More shots of the river town.

Next was a short ride to the Brazilian border where we were not sure if I could get across as I forgot to obtain a prior visa to entry Brazil.  Canadians, Americans and Aussies need visas, most other countries do not and as RobC was using his Dutch passport, he was safe.  Worst case scenario, we head back 15 km to the Bolivian border and cross there.

We used the Carnet to get the bikes out of Peru, after explaining to the customs agent what and how it was done.  He proceeded to extort beer money from us.  Next, immigration, where the nice girl said there was no way I would be allowed into Brazil without the visa but she did say try to get a transit visa to get to the Bolivian border just inside the Brazilian border, as the one on the Peruvian side, 15 km back, had no control, the road was bad (we didn't see a road) and the crossing is used by narcos ... bottom line, not desirable.
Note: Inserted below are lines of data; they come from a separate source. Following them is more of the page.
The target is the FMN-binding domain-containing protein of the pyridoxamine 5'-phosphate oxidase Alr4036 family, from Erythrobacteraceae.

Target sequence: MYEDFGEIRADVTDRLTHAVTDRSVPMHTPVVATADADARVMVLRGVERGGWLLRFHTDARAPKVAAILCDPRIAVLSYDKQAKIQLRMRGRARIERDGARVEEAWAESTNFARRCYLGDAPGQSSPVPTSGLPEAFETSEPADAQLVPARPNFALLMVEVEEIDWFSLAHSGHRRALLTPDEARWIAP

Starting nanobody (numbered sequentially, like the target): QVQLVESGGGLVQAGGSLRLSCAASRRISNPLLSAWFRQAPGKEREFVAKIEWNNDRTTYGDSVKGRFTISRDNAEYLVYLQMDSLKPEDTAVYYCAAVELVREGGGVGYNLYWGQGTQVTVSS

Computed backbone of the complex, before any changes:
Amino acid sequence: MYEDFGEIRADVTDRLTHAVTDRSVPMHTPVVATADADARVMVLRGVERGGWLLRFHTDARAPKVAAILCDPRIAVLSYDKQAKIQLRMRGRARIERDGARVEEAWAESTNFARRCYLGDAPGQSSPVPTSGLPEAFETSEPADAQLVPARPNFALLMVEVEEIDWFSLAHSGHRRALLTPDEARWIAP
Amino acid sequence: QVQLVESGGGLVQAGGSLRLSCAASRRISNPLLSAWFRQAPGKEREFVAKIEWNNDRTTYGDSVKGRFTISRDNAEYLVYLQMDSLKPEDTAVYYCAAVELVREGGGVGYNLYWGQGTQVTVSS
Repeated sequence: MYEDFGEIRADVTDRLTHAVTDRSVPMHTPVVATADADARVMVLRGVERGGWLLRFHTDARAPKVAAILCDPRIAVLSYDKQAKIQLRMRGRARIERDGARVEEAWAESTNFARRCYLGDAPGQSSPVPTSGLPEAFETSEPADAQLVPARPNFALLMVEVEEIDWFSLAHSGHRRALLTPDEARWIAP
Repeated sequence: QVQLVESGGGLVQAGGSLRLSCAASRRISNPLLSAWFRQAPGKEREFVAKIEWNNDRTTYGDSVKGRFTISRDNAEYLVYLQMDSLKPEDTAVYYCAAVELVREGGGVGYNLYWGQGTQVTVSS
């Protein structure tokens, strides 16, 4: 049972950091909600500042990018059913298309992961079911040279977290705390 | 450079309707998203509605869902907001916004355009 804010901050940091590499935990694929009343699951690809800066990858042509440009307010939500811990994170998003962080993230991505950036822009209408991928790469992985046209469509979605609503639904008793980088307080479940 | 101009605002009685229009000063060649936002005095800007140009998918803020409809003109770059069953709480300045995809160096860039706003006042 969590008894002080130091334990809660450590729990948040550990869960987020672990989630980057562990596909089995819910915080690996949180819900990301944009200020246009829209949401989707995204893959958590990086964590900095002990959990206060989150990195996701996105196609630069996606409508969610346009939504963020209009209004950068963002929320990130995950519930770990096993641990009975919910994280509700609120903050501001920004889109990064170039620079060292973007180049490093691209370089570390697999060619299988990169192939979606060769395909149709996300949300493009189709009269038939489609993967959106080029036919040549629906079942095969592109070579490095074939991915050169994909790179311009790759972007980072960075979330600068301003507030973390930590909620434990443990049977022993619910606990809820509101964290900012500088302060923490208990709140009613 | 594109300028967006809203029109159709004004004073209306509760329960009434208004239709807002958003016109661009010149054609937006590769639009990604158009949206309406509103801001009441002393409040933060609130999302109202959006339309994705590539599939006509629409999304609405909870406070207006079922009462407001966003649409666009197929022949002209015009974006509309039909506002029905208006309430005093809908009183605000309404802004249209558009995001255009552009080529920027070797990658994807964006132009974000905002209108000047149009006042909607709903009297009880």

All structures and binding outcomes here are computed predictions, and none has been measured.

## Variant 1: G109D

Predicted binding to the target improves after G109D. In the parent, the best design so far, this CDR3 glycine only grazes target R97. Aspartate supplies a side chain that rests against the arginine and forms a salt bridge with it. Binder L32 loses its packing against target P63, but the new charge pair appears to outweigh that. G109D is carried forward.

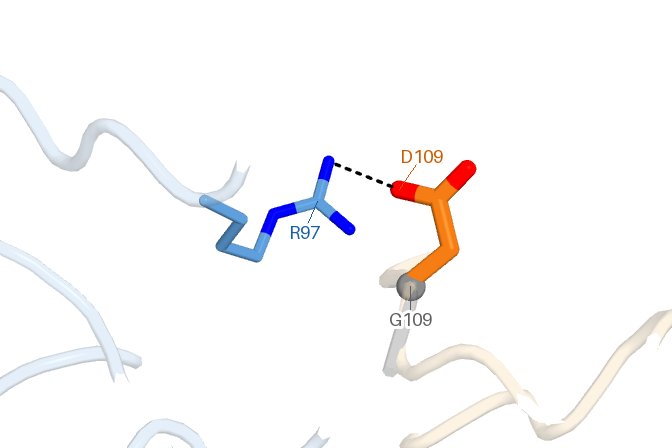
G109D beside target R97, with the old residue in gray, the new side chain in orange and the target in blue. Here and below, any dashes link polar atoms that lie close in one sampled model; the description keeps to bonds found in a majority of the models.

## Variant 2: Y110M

We decided not to check out of Peru in case I didn't make it into Brazil, otherwise, we'd have to check into Peru again.  Seemed like the wise thing to do.  Got to the Brazilian immigration where we were shocked that they were going to let me in.  RobC whispers, "don't say anything about a visa".  I'm waiting on eggshells as they process our passports when I overheard one agent ask another about a visa for Canadians.  "No" was the reply.  Hmmm.  And no fees!!!  Over to customs to get our bikes into the country but we needed photocopies.  I went into the village and after some difficulty manage to procure said copies and head back to the border.   We were now officially in Brazil, but not checked out of Peru, so back we go to take care of that.  We walked into the Peruvian immigration office with the nice lady and the Brazilian immigration agents are sitting in the room!!  Crap.  They are going to renege on my visa, I thought.  We spoke to the immigration lady and now I needed a copy of my Brazilian visa slip for the Peruvian immigration.  Huh?  Off to the village, this time on the Peruvian side, in search of a copy machine.  Meanwhile, RobC is still at the office and overhears the Peruvian agent telling the Brazilian agent that I should not have been allowed into Brazil.  RobC butts in and tells the Peruvian agent that its none of his business what the Brazilians do.  The Brazilian agent was puzzled as to why we even came back to the Peruvian side. Well, we didn't think I would be allowed into Brazil. 

We changed our Peruvian money for Brazilian Reais, bought some (expensive gas) and off we were on the straight, properly asphalted Brazilian roads through what was once a dense jungle,and was now covered with pastures and brahma cows as far as the eye could see.